--- Records supplied Enclosed Below ---
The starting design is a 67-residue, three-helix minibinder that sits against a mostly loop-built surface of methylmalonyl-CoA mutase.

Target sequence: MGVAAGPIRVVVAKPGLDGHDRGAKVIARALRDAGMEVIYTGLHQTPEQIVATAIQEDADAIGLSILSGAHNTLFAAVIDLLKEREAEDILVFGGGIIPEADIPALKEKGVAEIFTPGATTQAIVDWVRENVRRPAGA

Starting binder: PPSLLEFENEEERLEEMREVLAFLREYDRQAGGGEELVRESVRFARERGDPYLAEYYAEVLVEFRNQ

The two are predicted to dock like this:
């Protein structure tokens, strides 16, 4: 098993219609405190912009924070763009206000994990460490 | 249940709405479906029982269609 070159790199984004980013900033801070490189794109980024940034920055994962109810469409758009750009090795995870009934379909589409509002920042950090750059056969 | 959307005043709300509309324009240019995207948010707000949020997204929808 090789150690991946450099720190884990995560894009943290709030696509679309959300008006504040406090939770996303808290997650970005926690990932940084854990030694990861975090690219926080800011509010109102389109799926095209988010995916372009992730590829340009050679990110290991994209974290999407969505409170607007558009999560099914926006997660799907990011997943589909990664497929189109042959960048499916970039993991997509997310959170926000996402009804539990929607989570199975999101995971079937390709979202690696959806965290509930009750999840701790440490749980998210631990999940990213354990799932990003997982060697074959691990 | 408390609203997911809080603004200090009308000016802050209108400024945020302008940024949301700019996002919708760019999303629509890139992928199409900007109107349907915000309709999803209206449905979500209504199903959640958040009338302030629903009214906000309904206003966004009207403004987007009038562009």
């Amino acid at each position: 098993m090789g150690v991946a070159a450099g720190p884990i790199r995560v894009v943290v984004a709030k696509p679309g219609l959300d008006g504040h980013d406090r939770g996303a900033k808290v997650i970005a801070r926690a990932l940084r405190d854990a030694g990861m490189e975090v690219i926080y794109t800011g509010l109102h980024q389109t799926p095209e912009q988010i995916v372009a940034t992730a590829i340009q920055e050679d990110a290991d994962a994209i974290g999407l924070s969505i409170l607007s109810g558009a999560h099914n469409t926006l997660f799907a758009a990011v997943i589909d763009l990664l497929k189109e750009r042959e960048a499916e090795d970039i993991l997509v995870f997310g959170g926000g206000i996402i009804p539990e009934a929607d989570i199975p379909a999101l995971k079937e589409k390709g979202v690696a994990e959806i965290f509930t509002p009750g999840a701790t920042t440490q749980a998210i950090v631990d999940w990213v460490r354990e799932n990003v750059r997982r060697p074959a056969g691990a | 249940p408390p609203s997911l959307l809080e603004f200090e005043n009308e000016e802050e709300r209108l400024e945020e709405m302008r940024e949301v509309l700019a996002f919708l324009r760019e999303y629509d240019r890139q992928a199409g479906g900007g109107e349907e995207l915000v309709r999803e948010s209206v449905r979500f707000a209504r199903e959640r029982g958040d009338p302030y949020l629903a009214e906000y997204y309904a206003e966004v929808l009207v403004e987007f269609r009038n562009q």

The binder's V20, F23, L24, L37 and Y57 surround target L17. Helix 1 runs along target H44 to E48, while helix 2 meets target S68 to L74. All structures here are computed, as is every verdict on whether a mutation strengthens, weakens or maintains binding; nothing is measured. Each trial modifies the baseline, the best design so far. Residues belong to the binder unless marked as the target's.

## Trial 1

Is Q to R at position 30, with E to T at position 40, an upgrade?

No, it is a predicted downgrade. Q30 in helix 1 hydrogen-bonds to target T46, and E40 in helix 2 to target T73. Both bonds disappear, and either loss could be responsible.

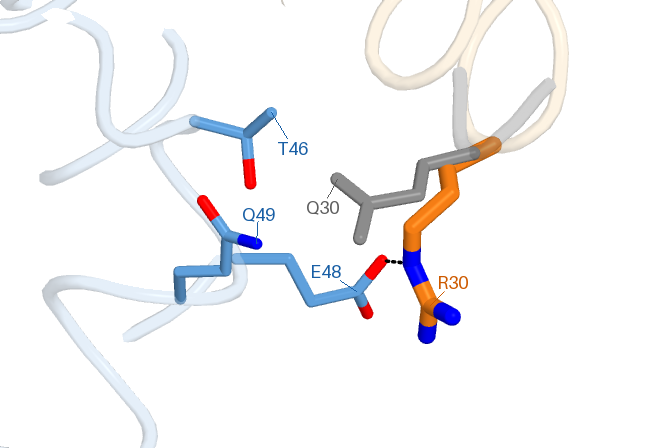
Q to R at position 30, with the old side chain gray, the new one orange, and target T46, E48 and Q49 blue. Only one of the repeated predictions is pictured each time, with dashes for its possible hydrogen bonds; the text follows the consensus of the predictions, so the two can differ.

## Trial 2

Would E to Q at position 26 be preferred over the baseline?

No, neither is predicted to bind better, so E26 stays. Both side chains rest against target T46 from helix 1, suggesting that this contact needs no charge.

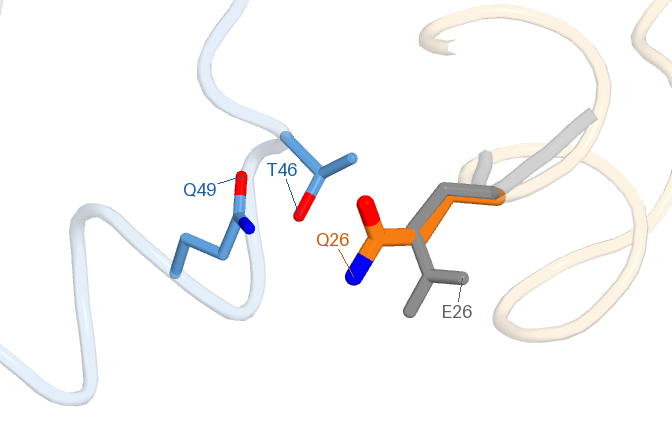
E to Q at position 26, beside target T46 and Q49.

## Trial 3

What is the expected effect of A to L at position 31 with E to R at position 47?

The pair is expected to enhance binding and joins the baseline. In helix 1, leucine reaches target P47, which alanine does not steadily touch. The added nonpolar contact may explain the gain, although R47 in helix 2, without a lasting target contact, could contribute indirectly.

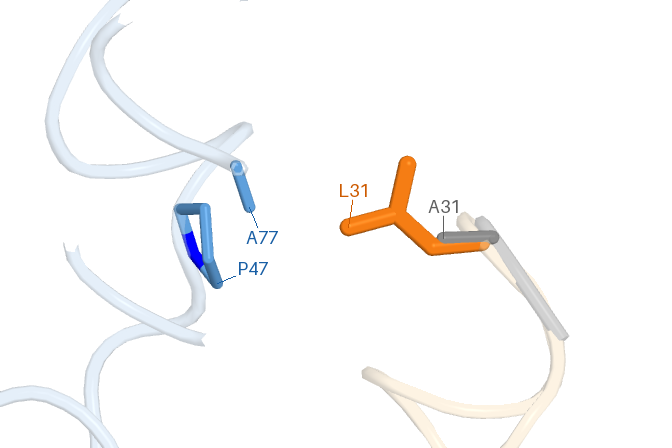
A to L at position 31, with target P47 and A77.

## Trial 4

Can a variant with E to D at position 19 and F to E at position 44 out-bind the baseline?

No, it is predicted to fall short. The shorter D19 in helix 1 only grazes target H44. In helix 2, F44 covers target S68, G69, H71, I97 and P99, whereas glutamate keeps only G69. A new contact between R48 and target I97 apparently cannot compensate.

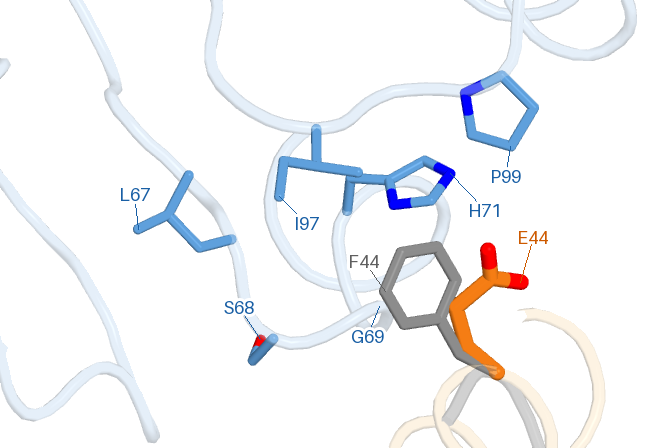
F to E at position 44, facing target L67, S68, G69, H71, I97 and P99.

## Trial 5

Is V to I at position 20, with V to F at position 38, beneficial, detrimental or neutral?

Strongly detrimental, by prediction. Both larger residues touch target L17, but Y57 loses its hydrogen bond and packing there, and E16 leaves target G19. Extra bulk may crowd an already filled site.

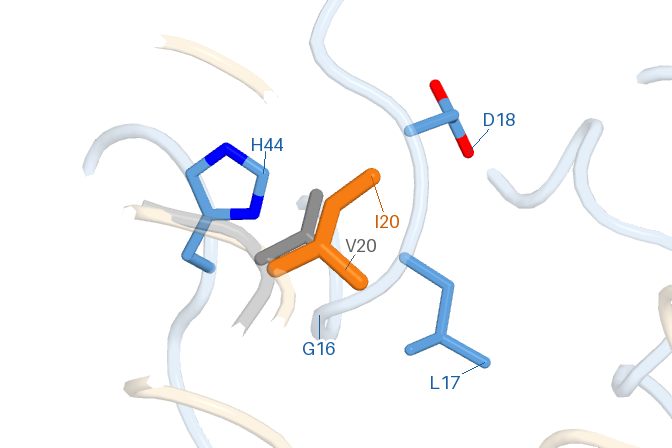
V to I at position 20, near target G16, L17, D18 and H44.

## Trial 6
--- End of Enclosed Records supplied ---
Requirement | Give an exact copy of the lines above, from the top of the records to the line that contains "The two are", taking in both ends.

Solved exercise |
The starting design is a 67-residue, three-helix minibinder that sits against a mostly loop-built surface of methylmalonyl-CoA mutase.

Target sequence: MGVAAGPIRVVVAKPGLDGHDRGAKVIARALRDAGMEVIYTGLHQTPEQIVATAIQEDADAIGLSILSGAHNTLFAAVIDLLKEREAEDILVFGGGIIPEADIPALKEKGVAEIFTPGATTQAIVDWVRENVRRPAGA

Starting binder: PPSLLEFENEEERLEEMREVLAFLREYDRQAGGGEELVRESVRFARERGDPYLAEYYAEVLVEFRNQ

The two are predicted to dock like this:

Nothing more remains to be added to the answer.